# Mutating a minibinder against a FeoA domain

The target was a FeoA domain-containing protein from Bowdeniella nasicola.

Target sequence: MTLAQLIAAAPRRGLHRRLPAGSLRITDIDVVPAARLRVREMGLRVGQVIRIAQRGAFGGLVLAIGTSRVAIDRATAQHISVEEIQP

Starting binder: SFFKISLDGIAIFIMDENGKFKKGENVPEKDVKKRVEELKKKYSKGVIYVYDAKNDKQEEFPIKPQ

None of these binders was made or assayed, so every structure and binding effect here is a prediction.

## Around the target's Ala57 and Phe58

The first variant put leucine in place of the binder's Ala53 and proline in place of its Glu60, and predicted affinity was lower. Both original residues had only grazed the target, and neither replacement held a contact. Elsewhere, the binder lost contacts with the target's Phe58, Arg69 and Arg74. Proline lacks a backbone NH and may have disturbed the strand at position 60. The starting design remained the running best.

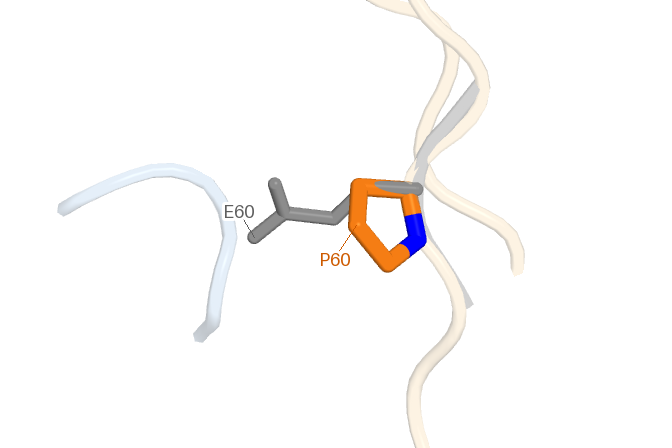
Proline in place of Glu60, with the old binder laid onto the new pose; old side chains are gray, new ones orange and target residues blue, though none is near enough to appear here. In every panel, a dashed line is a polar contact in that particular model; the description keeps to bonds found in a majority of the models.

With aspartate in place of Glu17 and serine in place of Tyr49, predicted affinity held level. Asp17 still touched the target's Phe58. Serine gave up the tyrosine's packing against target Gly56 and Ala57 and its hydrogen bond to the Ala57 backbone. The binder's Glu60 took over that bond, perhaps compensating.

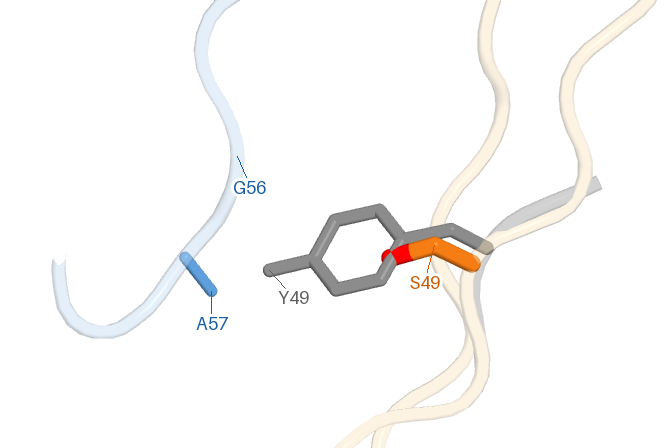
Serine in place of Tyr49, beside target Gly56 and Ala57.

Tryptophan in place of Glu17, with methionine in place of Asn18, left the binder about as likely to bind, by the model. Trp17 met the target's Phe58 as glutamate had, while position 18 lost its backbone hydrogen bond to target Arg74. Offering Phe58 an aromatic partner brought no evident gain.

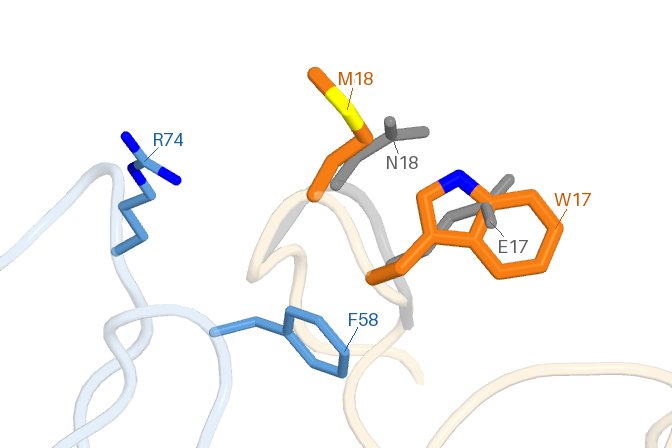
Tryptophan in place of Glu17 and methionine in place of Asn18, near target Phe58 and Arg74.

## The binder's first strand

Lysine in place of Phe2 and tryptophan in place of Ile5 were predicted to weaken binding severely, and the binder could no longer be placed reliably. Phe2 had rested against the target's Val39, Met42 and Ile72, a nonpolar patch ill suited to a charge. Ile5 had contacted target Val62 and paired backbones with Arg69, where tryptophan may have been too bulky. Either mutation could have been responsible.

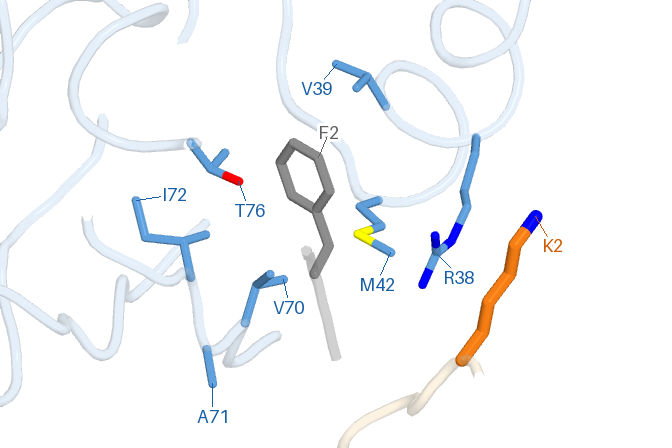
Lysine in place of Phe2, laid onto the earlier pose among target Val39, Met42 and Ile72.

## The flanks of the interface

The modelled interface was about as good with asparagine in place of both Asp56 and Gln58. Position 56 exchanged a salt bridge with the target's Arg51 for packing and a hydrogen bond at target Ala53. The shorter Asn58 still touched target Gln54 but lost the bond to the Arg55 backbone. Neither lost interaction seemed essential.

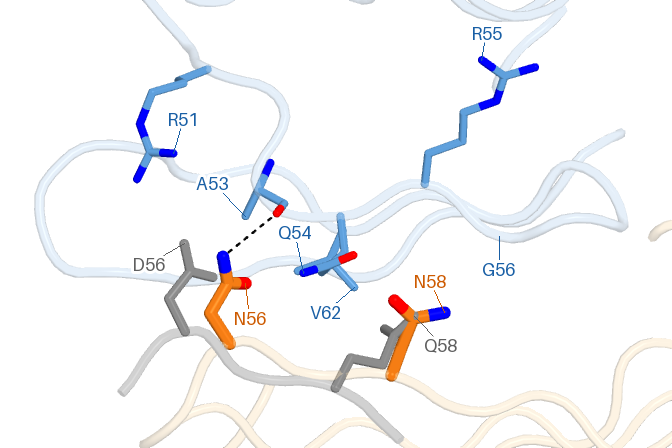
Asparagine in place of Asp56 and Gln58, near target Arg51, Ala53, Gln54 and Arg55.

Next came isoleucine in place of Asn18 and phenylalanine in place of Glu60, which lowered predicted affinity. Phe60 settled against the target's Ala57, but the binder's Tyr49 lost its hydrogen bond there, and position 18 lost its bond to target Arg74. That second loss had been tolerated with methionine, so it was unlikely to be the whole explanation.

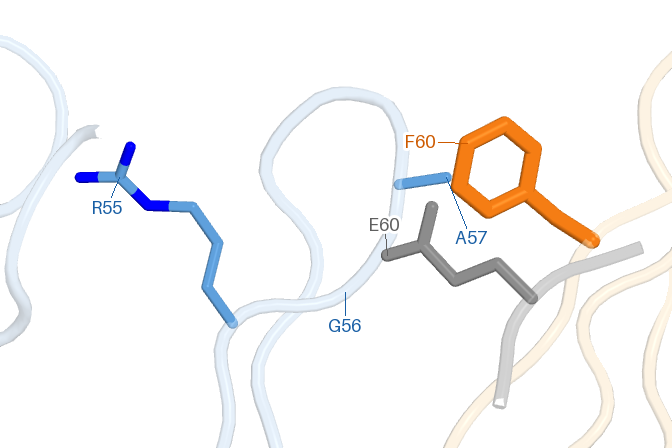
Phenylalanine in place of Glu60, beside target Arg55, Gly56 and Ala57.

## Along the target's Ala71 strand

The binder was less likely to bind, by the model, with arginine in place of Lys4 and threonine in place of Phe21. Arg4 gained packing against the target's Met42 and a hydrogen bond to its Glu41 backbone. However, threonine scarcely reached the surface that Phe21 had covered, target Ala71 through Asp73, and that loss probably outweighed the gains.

==

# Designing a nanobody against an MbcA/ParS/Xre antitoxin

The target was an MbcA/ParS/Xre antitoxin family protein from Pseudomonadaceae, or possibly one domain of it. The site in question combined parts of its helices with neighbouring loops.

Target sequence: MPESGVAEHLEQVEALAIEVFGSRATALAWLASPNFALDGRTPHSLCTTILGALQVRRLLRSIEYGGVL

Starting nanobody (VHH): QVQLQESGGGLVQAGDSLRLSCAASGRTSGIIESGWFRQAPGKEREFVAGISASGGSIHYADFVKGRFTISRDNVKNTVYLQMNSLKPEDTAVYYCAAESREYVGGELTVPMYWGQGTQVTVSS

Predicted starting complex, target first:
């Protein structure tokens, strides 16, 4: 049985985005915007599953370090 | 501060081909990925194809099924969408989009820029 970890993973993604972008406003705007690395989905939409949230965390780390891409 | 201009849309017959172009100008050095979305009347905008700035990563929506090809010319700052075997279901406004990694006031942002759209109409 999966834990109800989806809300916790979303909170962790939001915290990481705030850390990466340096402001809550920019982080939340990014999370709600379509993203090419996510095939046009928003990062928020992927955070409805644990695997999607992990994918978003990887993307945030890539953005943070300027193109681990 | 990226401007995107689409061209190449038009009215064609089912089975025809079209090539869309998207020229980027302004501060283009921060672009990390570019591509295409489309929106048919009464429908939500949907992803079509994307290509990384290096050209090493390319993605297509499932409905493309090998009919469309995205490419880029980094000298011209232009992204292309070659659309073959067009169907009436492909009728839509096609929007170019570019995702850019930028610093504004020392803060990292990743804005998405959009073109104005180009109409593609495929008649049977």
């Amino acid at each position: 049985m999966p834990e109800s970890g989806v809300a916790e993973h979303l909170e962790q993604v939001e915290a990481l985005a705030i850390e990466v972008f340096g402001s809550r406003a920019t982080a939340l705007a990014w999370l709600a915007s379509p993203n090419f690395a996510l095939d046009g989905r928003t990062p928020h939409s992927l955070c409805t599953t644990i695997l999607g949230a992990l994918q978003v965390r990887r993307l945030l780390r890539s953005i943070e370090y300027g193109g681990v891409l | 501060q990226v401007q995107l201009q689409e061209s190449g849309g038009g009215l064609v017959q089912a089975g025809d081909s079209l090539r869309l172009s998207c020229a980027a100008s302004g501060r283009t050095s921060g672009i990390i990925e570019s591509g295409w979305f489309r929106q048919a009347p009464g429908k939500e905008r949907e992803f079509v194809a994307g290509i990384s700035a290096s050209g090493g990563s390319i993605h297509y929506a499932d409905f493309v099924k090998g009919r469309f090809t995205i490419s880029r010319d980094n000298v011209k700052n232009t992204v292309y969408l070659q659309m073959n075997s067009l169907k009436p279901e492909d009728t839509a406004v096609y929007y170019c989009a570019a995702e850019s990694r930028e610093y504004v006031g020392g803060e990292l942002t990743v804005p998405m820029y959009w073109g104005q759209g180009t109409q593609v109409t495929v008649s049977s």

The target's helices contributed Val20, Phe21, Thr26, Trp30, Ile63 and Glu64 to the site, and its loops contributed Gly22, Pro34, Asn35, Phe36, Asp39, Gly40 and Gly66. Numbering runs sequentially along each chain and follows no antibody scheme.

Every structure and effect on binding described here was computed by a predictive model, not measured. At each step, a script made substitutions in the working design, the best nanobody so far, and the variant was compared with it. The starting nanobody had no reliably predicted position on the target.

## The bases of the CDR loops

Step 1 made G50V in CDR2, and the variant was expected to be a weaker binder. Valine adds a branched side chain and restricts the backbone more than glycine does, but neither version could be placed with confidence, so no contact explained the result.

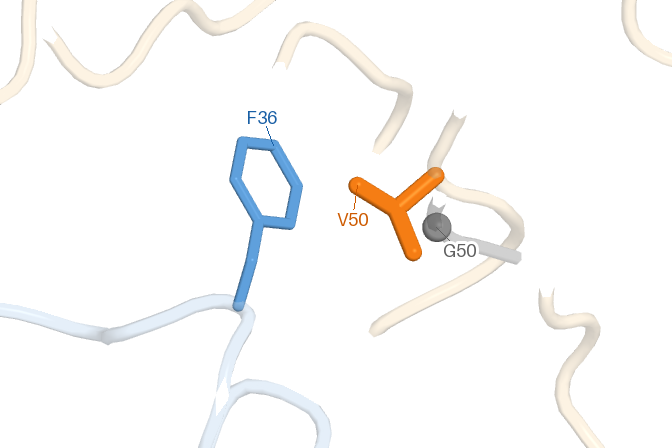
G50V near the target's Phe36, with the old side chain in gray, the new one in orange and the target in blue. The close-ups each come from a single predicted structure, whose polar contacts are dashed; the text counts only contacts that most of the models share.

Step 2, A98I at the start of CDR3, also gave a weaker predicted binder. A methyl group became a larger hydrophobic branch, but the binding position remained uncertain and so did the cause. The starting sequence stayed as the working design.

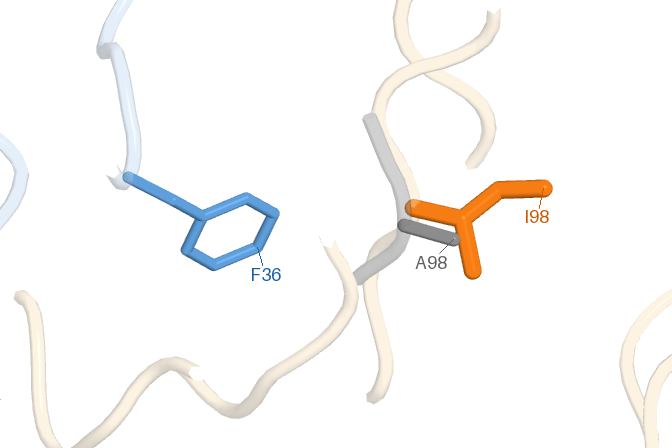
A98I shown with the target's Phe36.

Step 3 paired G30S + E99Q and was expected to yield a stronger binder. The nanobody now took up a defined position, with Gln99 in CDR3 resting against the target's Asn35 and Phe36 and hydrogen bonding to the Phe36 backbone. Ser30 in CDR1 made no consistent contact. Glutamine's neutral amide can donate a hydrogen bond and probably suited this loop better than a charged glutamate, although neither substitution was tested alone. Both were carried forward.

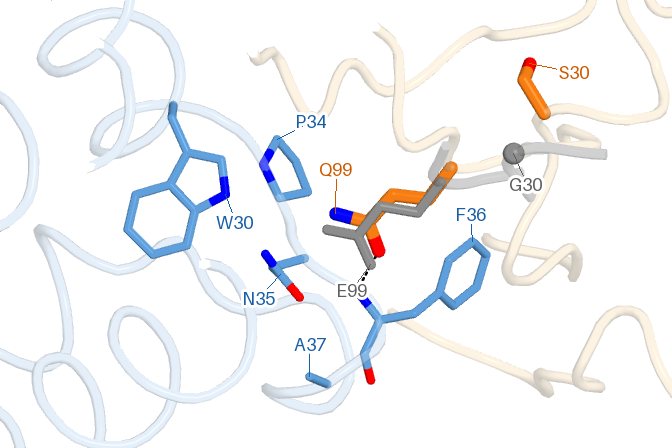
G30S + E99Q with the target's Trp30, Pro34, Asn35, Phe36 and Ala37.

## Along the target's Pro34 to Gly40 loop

- [WHAT TO PRODUCE] All lines above starting at the one with "## The bases of the CDR loops" and ending at the one with "Step 3 paired", inclusive, are to be printed again exactly, with the pictures left out.

- [OUTPUT BELOW]
## The bases of the CDR loops

Step 1 made G50V in CDR2, and the variant was expected to be a weaker binder. Valine adds a branched side chain and restricts the backbone more than glycine does, but neither version could be placed with confidence, so no contact explained the result.

G50V near the target's Phe36, with the old side chain in gray, the new one in orange and the target in blue. The close-ups each come from a single predicted structure, whose polar contacts are dashed; the text counts only contacts that most of the models share.

Step 2, A98I at the start of CDR3, also gave a weaker predicted binder. A methyl group became a larger hydrophobic branch, but the binding position remained uncertain and so did the cause. The starting sequence stayed as the working design.

A98I shown with the target's Phe36.

Step 3 paired G30S + E99Q and was expected to yield a stronger binder. The nanobody now took up a defined position, with Gln99 in CDR3 resting against the target's Asn35 and Phe36 and hydrogen bonding to the Phe36 backbone. Ser30 in CDR1 made no consistent contact. Glutamine's neutral amide can donate a hydrogen bond and probably suited this loop better than a charged glutamate, although neither substitution was tested alone. Both were carried forward.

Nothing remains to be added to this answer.